- **Your assignment**
For every record that follows, write out the text exactly and omit the picture, if one is present.

- **Data shown**
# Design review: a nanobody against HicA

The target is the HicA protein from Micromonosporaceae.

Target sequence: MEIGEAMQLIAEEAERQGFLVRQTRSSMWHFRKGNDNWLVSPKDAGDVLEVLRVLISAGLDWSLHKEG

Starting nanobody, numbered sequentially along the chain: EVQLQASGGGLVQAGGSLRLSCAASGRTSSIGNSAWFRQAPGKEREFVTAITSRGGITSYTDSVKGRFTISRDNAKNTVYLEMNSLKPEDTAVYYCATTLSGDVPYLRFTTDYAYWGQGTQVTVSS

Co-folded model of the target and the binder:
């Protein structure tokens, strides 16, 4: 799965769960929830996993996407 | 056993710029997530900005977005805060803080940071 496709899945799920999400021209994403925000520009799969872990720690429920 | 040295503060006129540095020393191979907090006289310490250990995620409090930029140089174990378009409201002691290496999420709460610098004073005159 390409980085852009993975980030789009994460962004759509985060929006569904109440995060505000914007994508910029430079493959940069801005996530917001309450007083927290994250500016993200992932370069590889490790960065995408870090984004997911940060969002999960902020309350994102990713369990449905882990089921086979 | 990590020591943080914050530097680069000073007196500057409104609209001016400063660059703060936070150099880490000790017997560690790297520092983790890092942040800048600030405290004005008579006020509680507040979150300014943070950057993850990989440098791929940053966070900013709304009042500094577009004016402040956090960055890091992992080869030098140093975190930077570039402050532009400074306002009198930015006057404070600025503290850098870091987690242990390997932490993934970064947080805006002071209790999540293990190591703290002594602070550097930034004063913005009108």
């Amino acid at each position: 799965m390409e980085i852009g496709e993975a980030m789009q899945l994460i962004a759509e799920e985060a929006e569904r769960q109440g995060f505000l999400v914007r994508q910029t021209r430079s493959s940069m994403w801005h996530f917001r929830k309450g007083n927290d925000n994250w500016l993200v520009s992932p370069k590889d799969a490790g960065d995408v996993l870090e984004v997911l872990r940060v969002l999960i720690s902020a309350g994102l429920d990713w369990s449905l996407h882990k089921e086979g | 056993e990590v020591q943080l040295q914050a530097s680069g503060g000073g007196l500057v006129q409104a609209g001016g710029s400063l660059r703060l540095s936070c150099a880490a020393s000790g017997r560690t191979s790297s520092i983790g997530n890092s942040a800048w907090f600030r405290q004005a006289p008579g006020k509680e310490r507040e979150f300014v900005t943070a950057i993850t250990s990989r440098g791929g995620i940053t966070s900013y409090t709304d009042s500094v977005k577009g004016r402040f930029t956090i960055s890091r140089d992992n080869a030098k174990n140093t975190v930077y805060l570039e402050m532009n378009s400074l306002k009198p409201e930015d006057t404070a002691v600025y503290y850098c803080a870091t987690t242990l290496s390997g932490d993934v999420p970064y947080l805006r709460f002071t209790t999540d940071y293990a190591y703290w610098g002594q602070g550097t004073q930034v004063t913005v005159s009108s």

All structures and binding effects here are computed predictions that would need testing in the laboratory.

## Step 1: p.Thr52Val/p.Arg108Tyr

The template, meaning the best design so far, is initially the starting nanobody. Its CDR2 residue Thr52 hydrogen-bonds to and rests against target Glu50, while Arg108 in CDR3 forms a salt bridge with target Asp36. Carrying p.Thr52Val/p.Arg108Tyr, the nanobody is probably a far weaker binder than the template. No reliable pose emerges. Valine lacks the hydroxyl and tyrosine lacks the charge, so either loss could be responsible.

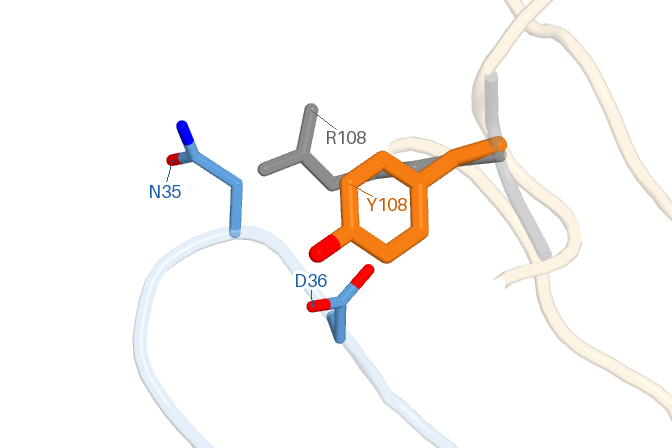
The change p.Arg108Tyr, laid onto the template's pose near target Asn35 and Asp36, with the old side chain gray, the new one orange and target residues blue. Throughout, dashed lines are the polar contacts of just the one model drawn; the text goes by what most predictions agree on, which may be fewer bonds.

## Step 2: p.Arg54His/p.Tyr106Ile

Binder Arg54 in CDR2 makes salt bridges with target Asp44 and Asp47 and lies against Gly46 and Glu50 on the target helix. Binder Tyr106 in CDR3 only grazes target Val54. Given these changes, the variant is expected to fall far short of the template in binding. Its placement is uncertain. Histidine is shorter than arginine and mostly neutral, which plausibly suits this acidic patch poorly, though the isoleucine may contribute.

- **Result of the exercise**
# Design review: a nanobody against HicA

The target is the HicA protein from Micromonosporaceae.

Target sequence: MEIGEAMQLIAEEAERQGFLVRQTRSSMWHFRKGNDNWLVSPKDAGDVLEVLRVLISAGLDWSLHKEG

Starting nanobody, numbered sequentially along the chain: EVQLQASGGGLVQAGGSLRLSCAASGRTSSIGNSAWFRQAPGKEREFVTAITSRGGITSYTDSVKGRFTISRDNAKNTVYLEMNSLKPEDTAVYYCATTLSGDVPYLRFTTDYAYWGQGTQVTVSS

Co-folded model of the target and the binder:
């Protein structure tokens, strides 16, 4: 799965769960929830996993996407 | 056993710029997530900005977005805060803080940071 496709899945799920999400021209994403925000520009799969872990720690429920 | 040295503060006129540095020393191979907090006289310490250990995620409090930029140089174990378009409201002691290496999420709460610098004073005159 390409980085852009993975980030789009994460962004759509985060929006569904109440995060505000914007994508910029430079493959940069801005996530917001309450007083927290994250500016993200992932370069590889490790960065995408870090984004997911940060969002999960902020309350994102990713369990449905882990089921086979 | 990590020591943080914050530097680069000073007196500057409104609209001016400063660059703060936070150099880490000790017997560690790297520092983790890092942040800048600030405290004005008579006020509680507040979150300014943070950057993850990989440098791929940053966070900013709304009042500094577009004016402040956090960055890091992992080869030098140093975190930077570039402050532009400074306002009198930015006057404070600025503290850098870091987690242990390997932490993934970064947080805006002071209790999540293990190591703290002594602070550097930034004063913005009108």
């Amino acid at each position: 799965m390409e980085i852009g496709e993975a980030m789009q899945l994460i962004a759509e799920e985060a929006e569904r769960q109440g995060f505000l999400v914007r994508q910029t021209r430079s493959s940069m994403w801005h996530f917001r929830k309450g007083n927290d925000n994250w500016l993200v520009s992932p370069k590889d799969a490790g960065d995408v996993l870090e984004v997911l872990r940060v969002l999960i720690s902020a309350g994102l429920d990713w369990s449905l996407h882990k089921e086979g | 056993e990590v020591q943080l040295q914050a530097s680069g503060g000073g007196l500057v006129q409104a609209g001016g710029s400063l660059r703060l540095s936070c150099a880490a020393s000790g017997r560690t191979s790297s520092i983790g997530n890092s942040a800048w907090f600030r405290q004005a006289p008579g006020k509680e310490r507040e979150f300014v900005t943070a950057i993850t250990s990989r440098g791929g995620i940053t966070s900013y409090t709304d009042s500094v977005k577009g004016r402040f930029t956090i960055s890091r140089d992992n080869a030098k174990n140093t975190v930077y805060l570039e402050m532009n378009s400074l306002k009198p409201e930015d006057t404070a002691v600025y503290y850098c803080a870091t987690t242990l290496s390997g932490d993934v999420p970064y947080l805006r709460f002071t209790t999540d940071y293990a190591y703290w610098g002594q602070g550097t004073q930034v004063t913005v005159s009108s």

All structures and binding effects here are computed predictions that would need testing in the laboratory.

## Step 1: p.Thr52Val/p.Arg108Tyr

The template, meaning the best design so far, is initially the starting nanobody. Its CDR2 residue Thr52 hydrogen-bonds to and rests against target Glu50, while Arg108 in CDR3 forms a salt bridge with target Asp36. Carrying p.Thr52Val/p.Arg108Tyr, the nanobody is probably a far weaker binder than the template. No reliable pose emerges. Valine lacks the hydroxyl and tyrosine lacks the charge, so either loss could be responsible.

The change p.Arg108Tyr, laid onto the template's pose near target Asn35 and Asp36, with the old side chain gray, the new one orange and target residues blue. Throughout, dashed lines are the polar contacts of just the one model drawn; the text goes by what most predictions agree on, which may be fewer bonds.

## Step 2: p.Arg54His/p.Tyr106Ile

Binder Arg54 in CDR2 makes salt bridges with target Asp44 and Asp47 and lies against Gly46 and Glu50 on the target helix. Binder Tyr106 in CDR3 only grazes target Val54. Given these changes, the variant is expected to fall far short of the template in binding. Its placement is uncertain. Histidine is shorter than arginine and mostly neutral, which plausibly suits this acidic patch poorly, though the isoleucine may contribute.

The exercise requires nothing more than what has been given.